Eine dänische Zwillingsstudie von diesem Jahr, die wir hier genauer besprochen haben, kam zum Beispiel zu anderen Ergebnissen. Dort fanden die Forschenden keine Hinweise auf ein geringeres Hautkrebsrisiko, sondern stattdessen auf ein leicht erhöhtes Risiko bei größeren Tattoos. Allerdings liefert auch diese Studie keinen klar bewiesenen Zusammenhang zwischen Tätowierungen und Hautkrebs.
Diese unterschiedlichen Ergebnisse zeigen, wie widersprüchlich die Datenlage derzeit ist und dass weitere Forschung dringend nötig bleibt.
Zu behaupten, Tattoos würden das Krebsrisiko eindeutig senken, ist falsch.
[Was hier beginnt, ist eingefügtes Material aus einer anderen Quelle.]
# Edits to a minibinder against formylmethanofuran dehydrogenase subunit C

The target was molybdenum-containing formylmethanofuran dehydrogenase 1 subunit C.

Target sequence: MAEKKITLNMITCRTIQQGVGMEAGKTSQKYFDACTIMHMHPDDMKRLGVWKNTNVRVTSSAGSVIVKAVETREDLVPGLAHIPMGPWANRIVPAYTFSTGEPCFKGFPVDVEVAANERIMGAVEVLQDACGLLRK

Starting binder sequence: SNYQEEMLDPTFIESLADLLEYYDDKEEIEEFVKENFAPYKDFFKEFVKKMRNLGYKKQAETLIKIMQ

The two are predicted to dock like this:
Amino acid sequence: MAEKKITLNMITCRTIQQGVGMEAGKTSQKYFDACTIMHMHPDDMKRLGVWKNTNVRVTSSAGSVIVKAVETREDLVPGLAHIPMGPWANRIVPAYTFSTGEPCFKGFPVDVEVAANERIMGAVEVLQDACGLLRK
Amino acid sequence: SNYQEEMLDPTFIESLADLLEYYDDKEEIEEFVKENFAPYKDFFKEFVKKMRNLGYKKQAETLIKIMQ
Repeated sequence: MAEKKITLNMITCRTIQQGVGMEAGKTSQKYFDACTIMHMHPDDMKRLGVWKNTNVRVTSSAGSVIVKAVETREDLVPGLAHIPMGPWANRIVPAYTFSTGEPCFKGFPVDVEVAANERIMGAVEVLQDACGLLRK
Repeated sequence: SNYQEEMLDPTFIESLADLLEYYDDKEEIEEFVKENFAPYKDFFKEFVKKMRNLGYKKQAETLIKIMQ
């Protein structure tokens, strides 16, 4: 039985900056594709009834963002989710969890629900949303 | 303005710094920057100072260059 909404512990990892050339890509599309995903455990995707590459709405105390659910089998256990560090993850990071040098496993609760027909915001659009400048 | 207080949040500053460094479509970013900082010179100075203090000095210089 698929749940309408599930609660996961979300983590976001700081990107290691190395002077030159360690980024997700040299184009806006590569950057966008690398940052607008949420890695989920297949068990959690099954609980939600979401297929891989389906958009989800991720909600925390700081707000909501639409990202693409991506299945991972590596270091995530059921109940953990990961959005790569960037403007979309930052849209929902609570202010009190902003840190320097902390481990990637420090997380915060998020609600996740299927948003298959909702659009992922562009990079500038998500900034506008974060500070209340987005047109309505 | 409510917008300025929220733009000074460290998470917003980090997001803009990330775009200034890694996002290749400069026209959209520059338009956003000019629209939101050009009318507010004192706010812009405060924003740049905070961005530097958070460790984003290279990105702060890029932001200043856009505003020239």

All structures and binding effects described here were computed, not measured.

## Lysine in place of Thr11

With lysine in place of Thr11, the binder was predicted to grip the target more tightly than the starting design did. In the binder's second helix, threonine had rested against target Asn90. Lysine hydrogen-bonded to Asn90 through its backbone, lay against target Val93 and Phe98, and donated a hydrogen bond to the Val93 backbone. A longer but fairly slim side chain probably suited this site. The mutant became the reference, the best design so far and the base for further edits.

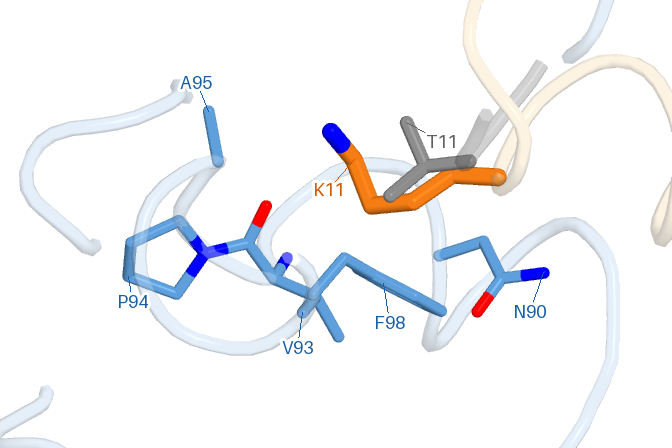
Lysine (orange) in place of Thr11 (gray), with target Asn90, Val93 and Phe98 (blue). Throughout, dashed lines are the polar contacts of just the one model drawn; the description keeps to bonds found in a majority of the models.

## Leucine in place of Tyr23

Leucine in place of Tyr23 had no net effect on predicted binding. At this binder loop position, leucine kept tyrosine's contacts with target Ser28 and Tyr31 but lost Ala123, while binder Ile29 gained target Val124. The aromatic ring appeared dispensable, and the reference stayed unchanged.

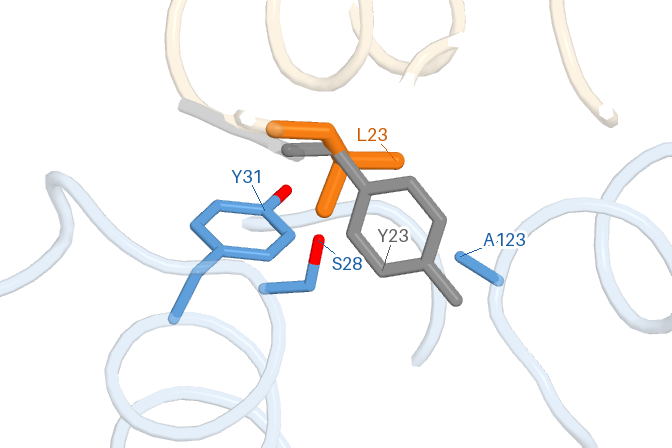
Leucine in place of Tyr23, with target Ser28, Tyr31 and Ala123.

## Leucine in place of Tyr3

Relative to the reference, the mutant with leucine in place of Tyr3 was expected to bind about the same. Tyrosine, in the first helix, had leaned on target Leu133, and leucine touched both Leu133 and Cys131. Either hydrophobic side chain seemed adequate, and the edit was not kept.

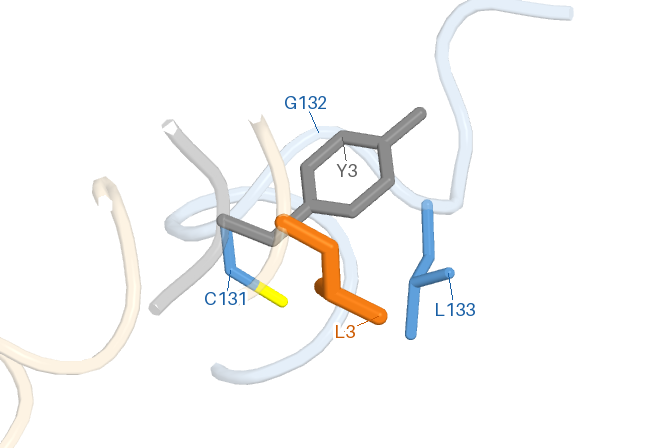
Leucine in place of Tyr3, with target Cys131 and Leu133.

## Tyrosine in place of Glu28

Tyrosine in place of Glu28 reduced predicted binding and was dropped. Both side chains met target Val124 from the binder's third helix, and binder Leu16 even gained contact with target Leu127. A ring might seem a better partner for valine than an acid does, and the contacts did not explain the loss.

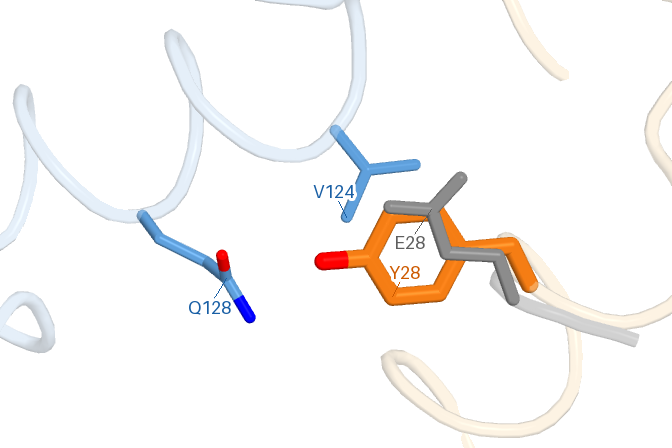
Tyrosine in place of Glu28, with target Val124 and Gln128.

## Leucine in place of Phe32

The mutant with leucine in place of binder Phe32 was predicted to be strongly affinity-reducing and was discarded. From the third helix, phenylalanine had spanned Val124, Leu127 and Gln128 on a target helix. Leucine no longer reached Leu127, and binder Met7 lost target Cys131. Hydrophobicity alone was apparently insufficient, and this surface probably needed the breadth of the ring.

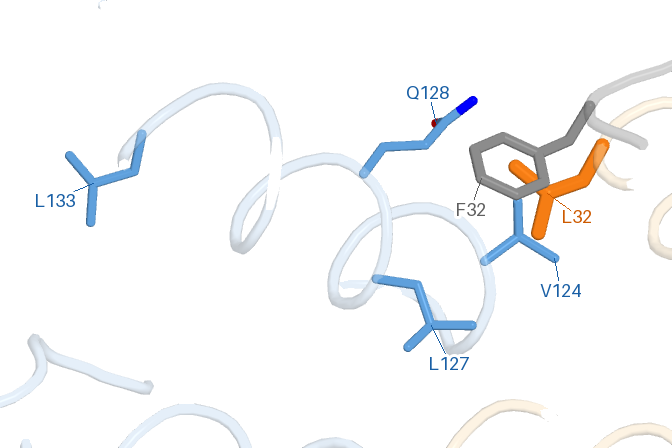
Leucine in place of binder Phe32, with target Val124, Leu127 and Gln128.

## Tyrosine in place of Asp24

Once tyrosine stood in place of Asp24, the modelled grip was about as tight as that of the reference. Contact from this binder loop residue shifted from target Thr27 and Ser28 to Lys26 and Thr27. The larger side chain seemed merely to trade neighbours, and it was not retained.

Zum Thema Tattoos gibt es leider häufig solche falschen Darstellungen von Hinweisen als Fakten, um Klicks zu generieren. Die Utah-Studie liefert keine Beweise, sondern Hypothesen, die erst in weiteren Untersuchungen geprüft werden müssen.
Auch die Forscher*innen selbst schreiben:
„Weitere Untersuchungen sind erforderlich, um diese Zusammenhänge zu klären“. Und an anderer Stelle machen die Autor*innen klar, dass es sich sich um vorläufige Ergebnisse handelt, die nicht verallgemeinert werden dürfen.
Für die Tattoo-Community bedeutet das: Die Forschung ist spannend, aber noch am Anfang. Nach heutigem Wissensstand gibt es weder Anlass für übertriebene Hoffnungen noch Ängste im Hinblick auf Hautkrebs und Tattoos.